[Records for this exercise — start]

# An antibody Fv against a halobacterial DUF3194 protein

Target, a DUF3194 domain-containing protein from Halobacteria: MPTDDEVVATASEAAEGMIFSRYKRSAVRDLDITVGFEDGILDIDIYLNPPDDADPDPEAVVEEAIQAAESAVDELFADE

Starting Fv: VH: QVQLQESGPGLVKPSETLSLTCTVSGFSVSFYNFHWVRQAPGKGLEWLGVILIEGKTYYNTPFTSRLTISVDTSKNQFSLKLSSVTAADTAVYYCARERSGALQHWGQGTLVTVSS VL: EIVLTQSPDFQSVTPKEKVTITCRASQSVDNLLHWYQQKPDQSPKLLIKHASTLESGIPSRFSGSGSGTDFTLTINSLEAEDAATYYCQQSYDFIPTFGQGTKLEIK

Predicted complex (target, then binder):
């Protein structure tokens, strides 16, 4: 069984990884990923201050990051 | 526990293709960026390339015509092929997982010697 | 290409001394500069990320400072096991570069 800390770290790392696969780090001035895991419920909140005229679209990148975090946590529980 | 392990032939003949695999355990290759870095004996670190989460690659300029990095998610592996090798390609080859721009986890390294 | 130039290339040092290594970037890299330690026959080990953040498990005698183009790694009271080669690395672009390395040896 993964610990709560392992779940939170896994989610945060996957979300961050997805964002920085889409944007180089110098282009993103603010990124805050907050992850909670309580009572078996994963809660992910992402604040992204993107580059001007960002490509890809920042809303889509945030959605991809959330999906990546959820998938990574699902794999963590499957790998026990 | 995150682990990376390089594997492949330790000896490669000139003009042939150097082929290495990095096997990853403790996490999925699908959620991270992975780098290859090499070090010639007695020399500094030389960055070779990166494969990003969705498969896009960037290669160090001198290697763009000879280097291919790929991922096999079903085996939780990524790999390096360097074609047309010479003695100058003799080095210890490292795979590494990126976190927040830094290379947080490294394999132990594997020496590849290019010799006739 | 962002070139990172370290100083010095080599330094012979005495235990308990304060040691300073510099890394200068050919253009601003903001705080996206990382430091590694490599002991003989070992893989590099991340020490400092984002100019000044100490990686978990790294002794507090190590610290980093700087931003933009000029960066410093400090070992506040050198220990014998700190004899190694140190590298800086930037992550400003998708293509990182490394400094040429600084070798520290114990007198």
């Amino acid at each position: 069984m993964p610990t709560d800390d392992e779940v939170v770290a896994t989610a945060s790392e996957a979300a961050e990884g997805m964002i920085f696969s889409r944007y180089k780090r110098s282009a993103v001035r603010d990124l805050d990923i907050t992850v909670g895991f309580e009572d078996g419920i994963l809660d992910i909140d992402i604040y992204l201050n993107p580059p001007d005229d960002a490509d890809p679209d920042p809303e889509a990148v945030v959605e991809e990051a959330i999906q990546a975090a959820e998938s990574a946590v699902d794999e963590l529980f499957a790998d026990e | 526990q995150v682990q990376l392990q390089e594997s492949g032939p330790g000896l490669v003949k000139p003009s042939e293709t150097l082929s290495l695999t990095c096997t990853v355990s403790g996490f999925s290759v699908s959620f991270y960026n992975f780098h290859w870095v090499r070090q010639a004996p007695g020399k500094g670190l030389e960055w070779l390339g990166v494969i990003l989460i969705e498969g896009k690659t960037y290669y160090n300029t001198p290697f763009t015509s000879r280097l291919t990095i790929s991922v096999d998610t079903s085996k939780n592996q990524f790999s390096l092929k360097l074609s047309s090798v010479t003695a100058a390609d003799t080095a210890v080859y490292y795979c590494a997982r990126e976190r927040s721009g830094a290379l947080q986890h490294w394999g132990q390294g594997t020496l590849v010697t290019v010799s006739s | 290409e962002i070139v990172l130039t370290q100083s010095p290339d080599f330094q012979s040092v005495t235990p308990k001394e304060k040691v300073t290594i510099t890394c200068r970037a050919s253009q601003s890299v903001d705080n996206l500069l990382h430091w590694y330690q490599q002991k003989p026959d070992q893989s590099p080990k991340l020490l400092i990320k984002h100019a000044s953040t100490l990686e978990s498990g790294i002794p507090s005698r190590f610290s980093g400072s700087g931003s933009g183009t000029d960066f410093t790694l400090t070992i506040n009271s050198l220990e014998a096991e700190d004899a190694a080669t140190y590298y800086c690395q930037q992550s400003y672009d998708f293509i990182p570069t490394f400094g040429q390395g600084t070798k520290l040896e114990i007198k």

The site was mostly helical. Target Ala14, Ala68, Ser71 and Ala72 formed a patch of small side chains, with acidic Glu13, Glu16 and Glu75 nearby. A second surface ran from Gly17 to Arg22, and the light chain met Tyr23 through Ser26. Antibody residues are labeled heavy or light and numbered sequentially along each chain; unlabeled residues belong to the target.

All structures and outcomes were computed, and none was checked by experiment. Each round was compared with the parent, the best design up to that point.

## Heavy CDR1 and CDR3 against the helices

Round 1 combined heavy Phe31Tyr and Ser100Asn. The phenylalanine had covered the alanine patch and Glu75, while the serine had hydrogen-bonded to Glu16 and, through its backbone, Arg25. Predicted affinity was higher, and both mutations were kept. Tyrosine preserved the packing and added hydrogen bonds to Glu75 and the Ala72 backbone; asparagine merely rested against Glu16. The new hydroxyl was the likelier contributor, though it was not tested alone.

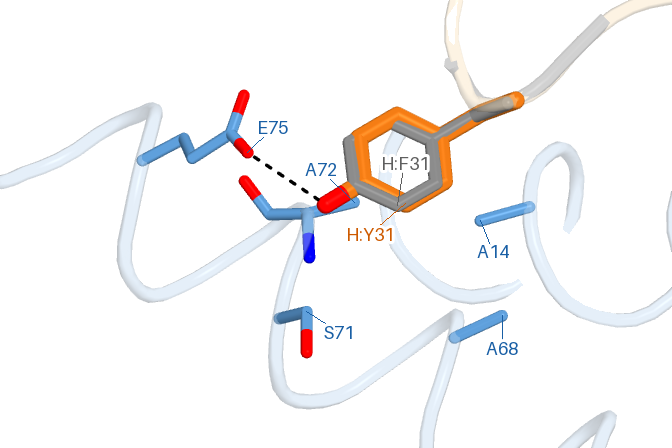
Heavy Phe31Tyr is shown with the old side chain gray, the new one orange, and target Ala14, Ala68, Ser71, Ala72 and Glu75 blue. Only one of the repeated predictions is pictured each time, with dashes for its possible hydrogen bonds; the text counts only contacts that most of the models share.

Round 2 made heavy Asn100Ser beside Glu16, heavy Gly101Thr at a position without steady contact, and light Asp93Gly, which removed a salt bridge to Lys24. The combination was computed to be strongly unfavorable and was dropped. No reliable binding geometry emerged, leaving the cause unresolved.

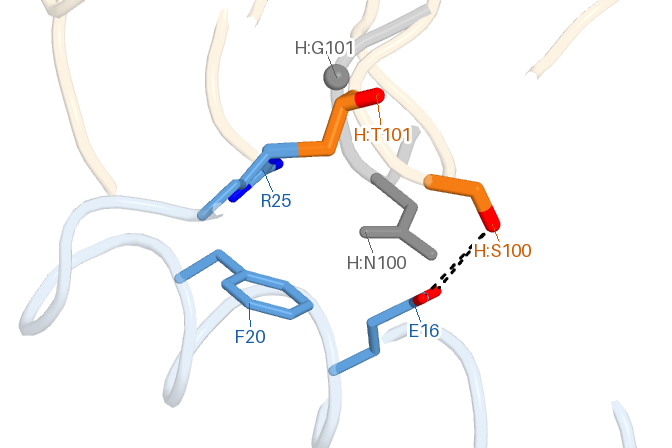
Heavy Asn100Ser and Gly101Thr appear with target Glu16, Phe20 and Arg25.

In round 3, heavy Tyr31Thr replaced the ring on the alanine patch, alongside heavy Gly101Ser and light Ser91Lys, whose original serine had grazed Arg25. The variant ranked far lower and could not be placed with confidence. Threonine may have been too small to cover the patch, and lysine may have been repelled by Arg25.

[Records for this exercise — finish]

> _Task goal_: Reproduce exactly, and only, the lines from the start of the entries through the one that contains "Predicted complex (target, then".

> _Exercise response_:
# An antibody Fv against a halobacterial DUF3194 protein

Target, a DUF3194 domain-containing protein from Halobacteria: MPTDDEVVATASEAAEGMIFSRYKRSAVRDLDITVGFEDGILDIDIYLNPPDDADPDPEAVVEEAIQAAESAVDELFADE

Starting Fv: VH: QVQLQESGPGLVKPSETLSLTCTVSGFSVSFYNFHWVRQAPGKGLEWLGVILIEGKTYYNTPFTSRLTISVDTSKNQFSLKLSSVTAADTAVYYCARERSGALQHWGQGTLVTVSS VL: EIVLTQSPDFQSVTPKEKVTITCRASQSVDNLLHWYQQKPDQSPKLLIKHASTLESGIPSRFSGSGSGTDFTLTINSLEAEDAATYYCQQSYDFIPTFGQGTKLEIK

Predicted complex (target, then binder):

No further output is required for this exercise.